- _EXTRACTED DATA_:
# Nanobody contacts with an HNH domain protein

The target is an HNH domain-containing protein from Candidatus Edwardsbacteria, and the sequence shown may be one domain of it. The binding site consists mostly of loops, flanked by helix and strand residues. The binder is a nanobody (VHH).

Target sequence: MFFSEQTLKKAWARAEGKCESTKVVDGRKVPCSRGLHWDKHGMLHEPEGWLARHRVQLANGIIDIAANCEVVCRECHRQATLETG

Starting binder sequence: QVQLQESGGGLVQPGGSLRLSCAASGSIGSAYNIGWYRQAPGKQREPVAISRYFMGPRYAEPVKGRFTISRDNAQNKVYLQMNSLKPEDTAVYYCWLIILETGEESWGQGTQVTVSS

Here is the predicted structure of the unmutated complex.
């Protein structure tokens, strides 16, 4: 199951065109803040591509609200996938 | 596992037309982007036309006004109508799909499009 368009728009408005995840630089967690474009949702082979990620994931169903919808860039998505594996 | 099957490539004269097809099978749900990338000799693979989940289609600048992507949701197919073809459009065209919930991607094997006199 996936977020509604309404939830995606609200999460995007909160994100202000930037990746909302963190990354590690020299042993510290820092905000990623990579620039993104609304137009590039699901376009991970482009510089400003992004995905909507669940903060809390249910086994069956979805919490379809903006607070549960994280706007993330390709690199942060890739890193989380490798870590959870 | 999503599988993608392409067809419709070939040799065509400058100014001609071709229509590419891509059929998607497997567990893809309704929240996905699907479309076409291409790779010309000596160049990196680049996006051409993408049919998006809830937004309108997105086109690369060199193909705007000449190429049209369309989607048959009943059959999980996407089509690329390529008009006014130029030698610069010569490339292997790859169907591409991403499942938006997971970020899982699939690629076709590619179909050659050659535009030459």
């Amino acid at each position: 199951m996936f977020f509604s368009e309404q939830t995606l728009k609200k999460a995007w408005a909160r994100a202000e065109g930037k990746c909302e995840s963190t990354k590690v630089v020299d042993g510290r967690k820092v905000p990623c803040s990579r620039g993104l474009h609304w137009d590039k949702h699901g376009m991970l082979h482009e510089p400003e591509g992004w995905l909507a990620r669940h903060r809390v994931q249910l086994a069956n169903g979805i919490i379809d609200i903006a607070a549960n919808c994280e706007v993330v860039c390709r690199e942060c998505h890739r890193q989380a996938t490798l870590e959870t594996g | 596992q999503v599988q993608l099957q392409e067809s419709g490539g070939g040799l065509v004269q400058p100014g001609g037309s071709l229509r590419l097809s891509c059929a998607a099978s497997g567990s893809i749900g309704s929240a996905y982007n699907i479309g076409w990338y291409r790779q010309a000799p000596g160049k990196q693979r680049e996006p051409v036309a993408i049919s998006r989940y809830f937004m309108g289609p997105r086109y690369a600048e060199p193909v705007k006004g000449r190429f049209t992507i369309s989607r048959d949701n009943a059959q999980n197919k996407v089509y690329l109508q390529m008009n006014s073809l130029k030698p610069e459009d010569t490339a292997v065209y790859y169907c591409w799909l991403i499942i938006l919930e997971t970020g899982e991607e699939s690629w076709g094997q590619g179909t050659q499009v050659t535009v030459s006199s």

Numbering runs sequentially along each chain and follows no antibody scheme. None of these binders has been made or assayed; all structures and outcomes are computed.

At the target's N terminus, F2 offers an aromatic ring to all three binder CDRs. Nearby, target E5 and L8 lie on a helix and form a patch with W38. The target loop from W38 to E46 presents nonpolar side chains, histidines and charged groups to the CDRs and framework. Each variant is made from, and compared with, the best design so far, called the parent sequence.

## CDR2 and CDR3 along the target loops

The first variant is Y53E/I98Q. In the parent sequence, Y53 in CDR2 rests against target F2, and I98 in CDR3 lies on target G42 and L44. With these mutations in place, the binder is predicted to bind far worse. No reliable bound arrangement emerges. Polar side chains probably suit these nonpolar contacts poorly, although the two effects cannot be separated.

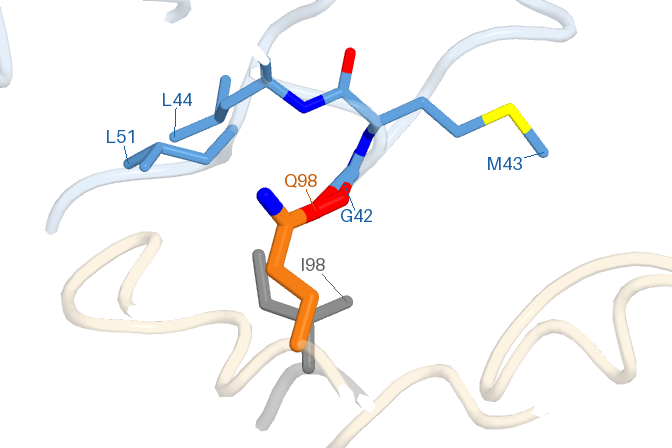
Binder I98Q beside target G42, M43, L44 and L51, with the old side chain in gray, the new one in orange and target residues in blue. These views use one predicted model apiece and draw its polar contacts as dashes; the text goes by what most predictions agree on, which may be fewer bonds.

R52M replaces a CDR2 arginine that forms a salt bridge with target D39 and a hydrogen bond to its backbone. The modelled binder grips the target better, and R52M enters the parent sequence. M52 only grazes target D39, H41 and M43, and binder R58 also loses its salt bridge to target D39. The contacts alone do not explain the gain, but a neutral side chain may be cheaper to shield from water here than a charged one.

- _TO DO_: An exact retyping of the material, minus the pictures, is the required answer.

- _SOLUTION_:
# Nanobody contacts with an HNH domain protein

The target is an HNH domain-containing protein from Candidatus Edwardsbacteria, and the sequence shown may be one domain of it. The binding site consists mostly of loops, flanked by helix and strand residues. The binder is a nanobody (VHH).

Target sequence: MFFSEQTLKKAWARAEGKCESTKVVDGRKVPCSRGLHWDKHGMLHEPEGWLARHRVQLANGIIDIAANCEVVCRECHRQATLETG

Starting binder sequence: QVQLQESGGGLVQPGGSLRLSCAASGSIGSAYNIGWYRQAPGKQREPVAISRYFMGPRYAEPVKGRFTISRDNAQNKVYLQMNSLKPEDTAVYYCWLIILETGEESWGQGTQVTVSS

Here is the predicted structure of the unmutated complex.
């Protein structure tokens, strides 16, 4: 199951065109803040591509609200996938 | 596992037309982007036309006004109508799909499009 368009728009408005995840630089967690474009949702082979990620994931169903919808860039998505594996 | 099957490539004269097809099978749900990338000799693979989940289609600048992507949701197919073809459009065209919930991607094997006199 996936977020509604309404939830995606609200999460995007909160994100202000930037990746909302963190990354590690020299042993510290820092905000990623990579620039993104609304137009590039699901376009991970482009510089400003992004995905909507669940903060809390249910086994069956979805919490379809903006607070549960994280706007993330390709690199942060890739890193989380490798870590959870 | 999503599988993608392409067809419709070939040799065509400058100014001609071709229509590419891509059929998607497997567990893809309704929240996905699907479309076409291409790779010309000596160049990196680049996006051409993408049919998006809830937004309108997105086109690369060199193909705007000449190429049209369309989607048959009943059959999980996407089509690329390529008009006014130029030698610069010569490339292997790859169907591409991403499942938006997971970020899982699939690629076709590619179909050659050659535009030459």
């Amino acid at each position: 199951m996936f977020f509604s368009e309404q939830t995606l728009k609200k999460a995007w408005a909160r994100a202000e065109g930037k990746c909302e995840s963190t990354k590690v630089v020299d042993g510290r967690k820092v905000p990623c803040s990579r620039g993104l474009h609304w137009d590039k949702h699901g376009m991970l082979h482009e510089p400003e591509g992004w995905l909507a990620r669940h903060r809390v994931q249910l086994a069956n169903g979805i919490i379809d609200i903006a607070a549960n919808c994280e706007v993330v860039c390709r690199e942060c998505h890739r890193q989380a996938t490798l870590e959870t594996g | 596992q999503v599988q993608l099957q392409e067809s419709g490539g070939g040799l065509v004269q400058p100014g001609g037309s071709l229509r590419l097809s891509c059929a998607a099978s497997g567990s893809i749900g309704s929240a996905y982007n699907i479309g076409w990338y291409r790779q010309a000799p000596g160049k990196q693979r680049e996006p051409v036309a993408i049919s998006r989940y809830f937004m309108g289609p997105r086109y690369a600048e060199p193909v705007k006004g000449r190429f049209t992507i369309s989607r048959d949701n009943a059959q999980n197919k996407v089509y690329l109508q390529m008009n006014s073809l130029k030698p610069e459009d010569t490339a292997v065209y790859y169907c591409w799909l991403i499942i938006l919930e997971t970020g899982e991607e699939s690629w076709g094997q590619g179909t050659q499009v050659t535009v030459s006199s």

Numbering runs sequentially along each chain and follows no antibody scheme. None of these binders has been made or assayed; all structures and outcomes are computed.

At the target's N terminus, F2 offers an aromatic ring to all three binder CDRs. Nearby, target E5 and L8 lie on a helix and form a patch with W38. The target loop from W38 to E46 presents nonpolar side chains, histidines and charged groups to the CDRs and framework. Each variant is made from, and compared with, the best design so far, called the parent sequence.

## CDR2 and CDR3 along the target loops

The first variant is Y53E/I98Q. In the parent sequence, Y53 in CDR2 rests against target F2, and I98 in CDR3 lies on target G42 and L44. With these mutations in place, the binder is predicted to bind far worse. No reliable bound arrangement emerges. Polar side chains probably suit these nonpolar contacts poorly, although the two effects cannot be separated.

Binder I98Q beside target G42, M43, L44 and L51, with the old side chain in gray, the new one in orange and target residues in blue. These views use one predicted model apiece and draw its polar contacts as dashes; the text goes by what most predictions agree on, which may be fewer bonds.

R52M replaces a CDR2 arginine that forms a salt bridge with target D39 and a hydrogen bond to its backbone. The modelled binder grips the target better, and R52M enters the parent sequence. M52 only grazes target D39, H41 and M43, and binder R58 also loses its salt bridge to target D39. The contacts alone do not explain the gain, but a neutral side chain may be cheaper to shield from water here than a charged one.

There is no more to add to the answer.